** What the task asks **
Pull every line containing the word "altered" from the records.
*** Begin section ***
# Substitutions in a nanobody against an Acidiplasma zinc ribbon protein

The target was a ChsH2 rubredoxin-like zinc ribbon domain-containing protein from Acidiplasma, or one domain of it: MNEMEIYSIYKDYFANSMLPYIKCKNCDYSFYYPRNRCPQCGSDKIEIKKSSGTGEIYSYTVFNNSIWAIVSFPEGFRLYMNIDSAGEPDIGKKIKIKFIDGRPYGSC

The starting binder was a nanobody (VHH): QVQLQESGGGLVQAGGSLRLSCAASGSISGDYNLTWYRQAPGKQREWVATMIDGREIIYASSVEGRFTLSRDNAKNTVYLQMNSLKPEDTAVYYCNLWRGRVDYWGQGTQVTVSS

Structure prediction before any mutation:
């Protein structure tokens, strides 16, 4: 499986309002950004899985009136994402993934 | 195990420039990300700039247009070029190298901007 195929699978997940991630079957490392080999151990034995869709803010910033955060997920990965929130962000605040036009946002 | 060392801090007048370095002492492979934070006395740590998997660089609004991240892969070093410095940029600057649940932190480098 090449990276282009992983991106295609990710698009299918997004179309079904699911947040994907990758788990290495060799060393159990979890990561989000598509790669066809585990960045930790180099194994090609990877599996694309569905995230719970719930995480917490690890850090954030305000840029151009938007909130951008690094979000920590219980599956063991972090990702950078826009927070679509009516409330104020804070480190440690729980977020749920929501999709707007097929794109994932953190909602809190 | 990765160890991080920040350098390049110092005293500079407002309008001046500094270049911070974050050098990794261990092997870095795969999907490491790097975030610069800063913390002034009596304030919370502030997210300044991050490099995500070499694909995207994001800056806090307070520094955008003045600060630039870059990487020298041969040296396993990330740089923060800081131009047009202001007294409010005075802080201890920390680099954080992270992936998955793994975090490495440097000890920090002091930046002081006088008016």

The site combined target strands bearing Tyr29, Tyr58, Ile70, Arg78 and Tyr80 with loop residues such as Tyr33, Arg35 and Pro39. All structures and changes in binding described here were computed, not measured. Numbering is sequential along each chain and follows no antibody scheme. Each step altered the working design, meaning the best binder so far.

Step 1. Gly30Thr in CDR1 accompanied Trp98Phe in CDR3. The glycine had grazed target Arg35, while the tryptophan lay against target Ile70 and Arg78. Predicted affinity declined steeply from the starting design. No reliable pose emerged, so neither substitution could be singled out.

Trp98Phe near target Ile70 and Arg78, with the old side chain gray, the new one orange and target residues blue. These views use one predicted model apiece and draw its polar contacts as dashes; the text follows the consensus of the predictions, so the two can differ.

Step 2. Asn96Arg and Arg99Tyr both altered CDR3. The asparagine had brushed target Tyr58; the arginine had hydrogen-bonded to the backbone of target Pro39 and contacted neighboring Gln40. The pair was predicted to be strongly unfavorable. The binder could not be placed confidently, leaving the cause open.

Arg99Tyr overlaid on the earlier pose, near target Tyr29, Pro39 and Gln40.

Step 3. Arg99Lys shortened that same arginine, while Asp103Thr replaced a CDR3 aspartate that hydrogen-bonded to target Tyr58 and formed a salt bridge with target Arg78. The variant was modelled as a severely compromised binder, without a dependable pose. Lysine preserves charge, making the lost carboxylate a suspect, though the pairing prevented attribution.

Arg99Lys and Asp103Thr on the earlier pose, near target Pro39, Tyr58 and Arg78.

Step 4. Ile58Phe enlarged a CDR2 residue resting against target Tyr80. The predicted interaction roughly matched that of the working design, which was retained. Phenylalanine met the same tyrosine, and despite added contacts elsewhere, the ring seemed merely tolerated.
*** End section ***
*** Begin section ***
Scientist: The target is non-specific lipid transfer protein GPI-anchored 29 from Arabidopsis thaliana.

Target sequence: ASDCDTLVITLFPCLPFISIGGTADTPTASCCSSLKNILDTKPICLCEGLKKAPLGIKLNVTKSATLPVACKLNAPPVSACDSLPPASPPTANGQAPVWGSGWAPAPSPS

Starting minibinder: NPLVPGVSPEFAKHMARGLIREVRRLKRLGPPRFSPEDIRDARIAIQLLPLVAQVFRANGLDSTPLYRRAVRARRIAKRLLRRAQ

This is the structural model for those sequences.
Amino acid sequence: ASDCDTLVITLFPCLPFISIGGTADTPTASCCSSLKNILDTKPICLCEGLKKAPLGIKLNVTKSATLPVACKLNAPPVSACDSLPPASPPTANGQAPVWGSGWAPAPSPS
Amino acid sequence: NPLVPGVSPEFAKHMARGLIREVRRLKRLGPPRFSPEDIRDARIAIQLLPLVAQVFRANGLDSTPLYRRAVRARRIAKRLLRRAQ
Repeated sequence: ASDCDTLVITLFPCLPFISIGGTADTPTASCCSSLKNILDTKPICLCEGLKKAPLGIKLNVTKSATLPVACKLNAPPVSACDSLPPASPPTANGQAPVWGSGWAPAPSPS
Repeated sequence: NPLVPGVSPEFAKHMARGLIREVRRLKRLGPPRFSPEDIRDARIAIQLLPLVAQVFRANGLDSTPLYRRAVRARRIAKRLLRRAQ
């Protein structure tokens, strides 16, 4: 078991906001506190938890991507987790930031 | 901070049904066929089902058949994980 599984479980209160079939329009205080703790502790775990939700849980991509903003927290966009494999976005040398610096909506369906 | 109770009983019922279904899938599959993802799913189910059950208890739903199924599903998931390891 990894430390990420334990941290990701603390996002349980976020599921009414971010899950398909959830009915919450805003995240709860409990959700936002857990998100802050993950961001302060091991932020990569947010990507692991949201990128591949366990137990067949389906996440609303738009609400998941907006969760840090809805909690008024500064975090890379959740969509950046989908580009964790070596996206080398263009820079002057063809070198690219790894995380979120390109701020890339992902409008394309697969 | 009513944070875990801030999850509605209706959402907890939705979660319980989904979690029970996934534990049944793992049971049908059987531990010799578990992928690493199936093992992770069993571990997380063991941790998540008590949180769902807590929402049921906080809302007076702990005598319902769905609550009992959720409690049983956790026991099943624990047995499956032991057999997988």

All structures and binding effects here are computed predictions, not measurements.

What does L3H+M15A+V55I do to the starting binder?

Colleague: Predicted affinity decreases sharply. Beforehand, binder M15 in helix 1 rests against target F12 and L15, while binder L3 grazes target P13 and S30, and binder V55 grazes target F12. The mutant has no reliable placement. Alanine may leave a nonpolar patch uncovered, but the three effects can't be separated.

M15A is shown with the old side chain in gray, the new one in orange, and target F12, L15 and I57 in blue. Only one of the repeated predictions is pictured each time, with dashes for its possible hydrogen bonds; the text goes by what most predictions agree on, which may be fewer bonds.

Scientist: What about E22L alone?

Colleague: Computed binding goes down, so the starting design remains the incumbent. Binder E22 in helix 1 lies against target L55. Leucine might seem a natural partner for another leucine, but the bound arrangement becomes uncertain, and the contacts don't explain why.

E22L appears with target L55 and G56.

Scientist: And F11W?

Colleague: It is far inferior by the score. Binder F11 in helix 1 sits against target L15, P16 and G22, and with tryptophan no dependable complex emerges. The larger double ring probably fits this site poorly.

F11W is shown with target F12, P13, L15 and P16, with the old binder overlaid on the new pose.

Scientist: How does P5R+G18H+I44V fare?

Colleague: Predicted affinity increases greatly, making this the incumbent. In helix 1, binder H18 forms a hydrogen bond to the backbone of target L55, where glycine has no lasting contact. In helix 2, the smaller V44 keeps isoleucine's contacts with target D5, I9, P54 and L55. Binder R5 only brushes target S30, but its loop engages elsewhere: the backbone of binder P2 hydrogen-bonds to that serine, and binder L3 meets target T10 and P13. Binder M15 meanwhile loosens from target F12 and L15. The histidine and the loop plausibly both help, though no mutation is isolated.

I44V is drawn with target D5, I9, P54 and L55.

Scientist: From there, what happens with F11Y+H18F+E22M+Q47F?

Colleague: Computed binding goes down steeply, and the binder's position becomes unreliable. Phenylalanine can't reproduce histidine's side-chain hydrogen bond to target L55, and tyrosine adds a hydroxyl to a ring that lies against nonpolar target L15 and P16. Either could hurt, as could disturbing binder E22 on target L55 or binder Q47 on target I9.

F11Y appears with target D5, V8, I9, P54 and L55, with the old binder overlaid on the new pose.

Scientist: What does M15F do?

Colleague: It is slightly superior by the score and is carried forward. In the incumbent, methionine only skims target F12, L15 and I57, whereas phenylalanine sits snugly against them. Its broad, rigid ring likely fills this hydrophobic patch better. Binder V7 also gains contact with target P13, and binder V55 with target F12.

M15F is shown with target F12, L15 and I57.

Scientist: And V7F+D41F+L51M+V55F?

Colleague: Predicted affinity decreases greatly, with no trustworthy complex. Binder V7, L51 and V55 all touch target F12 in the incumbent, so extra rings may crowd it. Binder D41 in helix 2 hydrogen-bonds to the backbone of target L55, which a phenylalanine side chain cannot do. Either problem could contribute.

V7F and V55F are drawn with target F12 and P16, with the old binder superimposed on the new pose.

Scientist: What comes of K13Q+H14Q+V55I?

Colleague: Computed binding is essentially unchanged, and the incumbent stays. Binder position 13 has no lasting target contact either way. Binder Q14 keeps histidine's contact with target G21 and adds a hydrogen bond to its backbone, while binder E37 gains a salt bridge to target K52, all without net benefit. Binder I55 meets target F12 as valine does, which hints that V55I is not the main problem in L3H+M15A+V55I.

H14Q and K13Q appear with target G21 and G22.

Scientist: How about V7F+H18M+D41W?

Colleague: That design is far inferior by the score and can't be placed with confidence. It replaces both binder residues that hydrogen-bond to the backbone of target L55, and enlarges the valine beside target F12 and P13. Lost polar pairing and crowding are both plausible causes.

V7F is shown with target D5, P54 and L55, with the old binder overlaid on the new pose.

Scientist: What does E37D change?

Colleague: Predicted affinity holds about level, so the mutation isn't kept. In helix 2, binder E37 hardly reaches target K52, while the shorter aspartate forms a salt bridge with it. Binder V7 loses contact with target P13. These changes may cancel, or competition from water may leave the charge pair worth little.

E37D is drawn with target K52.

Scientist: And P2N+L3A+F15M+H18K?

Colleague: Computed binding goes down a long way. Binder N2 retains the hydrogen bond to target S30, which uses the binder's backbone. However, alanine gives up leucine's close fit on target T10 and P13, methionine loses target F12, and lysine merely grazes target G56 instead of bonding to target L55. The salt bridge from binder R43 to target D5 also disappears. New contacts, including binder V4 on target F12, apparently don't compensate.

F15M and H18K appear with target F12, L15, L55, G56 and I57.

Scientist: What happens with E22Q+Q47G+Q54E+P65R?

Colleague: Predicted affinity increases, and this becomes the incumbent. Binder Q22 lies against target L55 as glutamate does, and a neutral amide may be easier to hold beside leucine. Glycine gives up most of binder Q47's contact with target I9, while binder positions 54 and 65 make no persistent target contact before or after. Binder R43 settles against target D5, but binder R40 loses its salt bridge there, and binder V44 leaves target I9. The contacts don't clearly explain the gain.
*** End section ***
** Solution to this problem **
The site combined target strands bearing Tyr29, Tyr58, Ile70, Arg78 and Tyr80 with loop residues such as Tyr33, Arg35 and Pro39. All structures and changes in binding described here were computed, not measured. Numbering is sequential along each chain and follows no antibody scheme. Each step altered the working design, meaning the best binder so far.
Step 2. Asn96Arg and Arg99Tyr both altered CDR3. The asparagine had brushed target Tyr58; the arginine had hydrogen-bonded to the backbone of target Pro39 and contacted neighboring Gln40. The pair was predicted to be strongly unfavorable. The binder could not be placed confidently, leaving the cause open.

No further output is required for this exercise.